─── Records for the task ───

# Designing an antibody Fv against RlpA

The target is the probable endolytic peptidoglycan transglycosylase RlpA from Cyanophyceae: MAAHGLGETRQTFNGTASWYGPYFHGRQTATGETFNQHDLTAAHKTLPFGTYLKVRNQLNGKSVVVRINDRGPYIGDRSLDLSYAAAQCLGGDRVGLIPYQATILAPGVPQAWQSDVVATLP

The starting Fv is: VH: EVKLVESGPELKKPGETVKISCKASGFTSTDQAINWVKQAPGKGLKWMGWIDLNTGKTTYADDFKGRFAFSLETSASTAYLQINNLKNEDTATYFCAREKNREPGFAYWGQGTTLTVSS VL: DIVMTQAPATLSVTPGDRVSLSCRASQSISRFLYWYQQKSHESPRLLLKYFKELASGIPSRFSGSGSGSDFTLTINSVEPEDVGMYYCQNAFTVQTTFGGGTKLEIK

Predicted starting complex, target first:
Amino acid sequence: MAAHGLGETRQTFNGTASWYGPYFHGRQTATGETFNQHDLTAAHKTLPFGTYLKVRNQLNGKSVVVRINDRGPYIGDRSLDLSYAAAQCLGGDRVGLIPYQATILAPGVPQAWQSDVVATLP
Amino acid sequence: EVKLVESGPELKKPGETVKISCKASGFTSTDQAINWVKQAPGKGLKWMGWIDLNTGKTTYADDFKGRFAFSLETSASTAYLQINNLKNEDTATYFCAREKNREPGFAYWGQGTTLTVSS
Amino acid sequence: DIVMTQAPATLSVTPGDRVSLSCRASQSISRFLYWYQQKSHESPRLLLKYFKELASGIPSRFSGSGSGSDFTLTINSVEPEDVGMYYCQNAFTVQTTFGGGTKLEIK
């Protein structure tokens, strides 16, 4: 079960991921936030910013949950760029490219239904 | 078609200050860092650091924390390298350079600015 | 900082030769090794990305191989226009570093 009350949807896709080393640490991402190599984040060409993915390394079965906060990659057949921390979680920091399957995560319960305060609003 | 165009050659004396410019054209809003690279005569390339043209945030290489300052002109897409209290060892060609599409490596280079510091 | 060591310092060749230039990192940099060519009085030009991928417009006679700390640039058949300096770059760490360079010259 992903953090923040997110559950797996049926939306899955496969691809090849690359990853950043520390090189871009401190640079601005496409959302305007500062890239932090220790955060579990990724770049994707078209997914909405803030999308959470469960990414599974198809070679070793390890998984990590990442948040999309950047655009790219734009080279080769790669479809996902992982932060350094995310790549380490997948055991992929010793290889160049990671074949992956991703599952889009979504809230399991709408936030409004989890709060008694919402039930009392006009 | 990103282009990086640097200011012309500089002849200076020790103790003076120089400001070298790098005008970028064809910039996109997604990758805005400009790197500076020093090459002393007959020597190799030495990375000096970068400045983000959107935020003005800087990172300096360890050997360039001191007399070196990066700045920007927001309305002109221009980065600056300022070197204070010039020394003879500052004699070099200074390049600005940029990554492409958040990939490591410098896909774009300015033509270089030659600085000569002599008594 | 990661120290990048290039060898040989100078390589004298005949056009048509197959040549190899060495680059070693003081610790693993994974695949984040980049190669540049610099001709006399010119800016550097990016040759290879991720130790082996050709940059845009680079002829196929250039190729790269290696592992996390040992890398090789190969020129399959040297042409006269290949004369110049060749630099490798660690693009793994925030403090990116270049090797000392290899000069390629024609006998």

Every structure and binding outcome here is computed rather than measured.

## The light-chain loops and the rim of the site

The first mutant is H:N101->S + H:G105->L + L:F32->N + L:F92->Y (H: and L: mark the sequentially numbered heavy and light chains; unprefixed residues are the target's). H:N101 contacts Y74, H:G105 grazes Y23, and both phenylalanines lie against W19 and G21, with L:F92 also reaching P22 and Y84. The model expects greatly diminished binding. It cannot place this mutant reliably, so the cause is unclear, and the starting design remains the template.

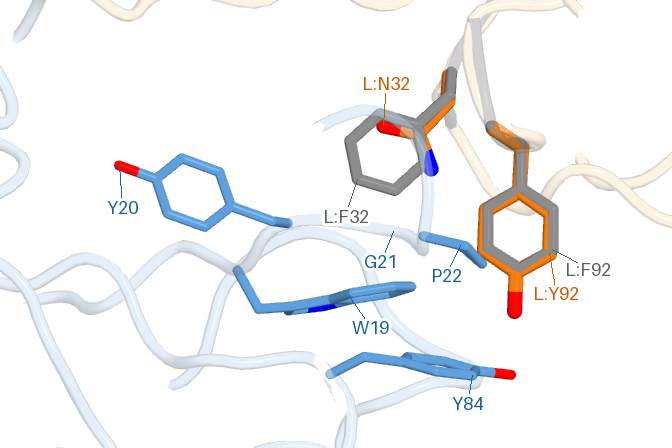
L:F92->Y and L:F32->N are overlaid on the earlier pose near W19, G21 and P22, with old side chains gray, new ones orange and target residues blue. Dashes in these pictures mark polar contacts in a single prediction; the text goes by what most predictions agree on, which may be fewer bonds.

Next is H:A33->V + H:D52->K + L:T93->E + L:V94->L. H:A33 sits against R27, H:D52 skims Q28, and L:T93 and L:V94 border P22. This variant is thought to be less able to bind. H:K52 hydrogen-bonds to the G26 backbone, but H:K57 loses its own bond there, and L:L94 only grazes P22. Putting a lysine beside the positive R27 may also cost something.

───

Description of the task: With pictures left out, repeat exactly the lines from the line bearing "The first mutant" through the final line of the records above.

Response for this exercise:
The first mutant is H:N101->S + H:G105->L + L:F32->N + L:F92->Y (H: and L: mark the sequentially numbered heavy and light chains; unprefixed residues are the target's). H:N101 contacts Y74, H:G105 grazes Y23, and both phenylalanines lie against W19 and G21, with L:F92 also reaching P22 and Y84. The model expects greatly diminished binding. It cannot place this mutant reliably, so the cause is unclear, and the starting design remains the template.

L:F92->Y and L:F32->N are overlaid on the earlier pose near W19, G21 and P22, with old side chains gray, new ones orange and target residues blue. Dashes in these pictures mark polar contacts in a single prediction; the text goes by what most predictions agree on, which may be fewer bonds.

Next is H:A33->V + H:D52->K + L:T93->E + L:V94->L. H:A33 sits against R27, H:D52 skims Q28, and L:T93 and L:V94 border P22. This variant is thought to be less able to bind. H:K52 hydrogen-bonds to the G26 backbone, but H:K57 loses its own bond there, and L:L94 only grazes P22. Putting a lysine beside the positive R27 may also cost something.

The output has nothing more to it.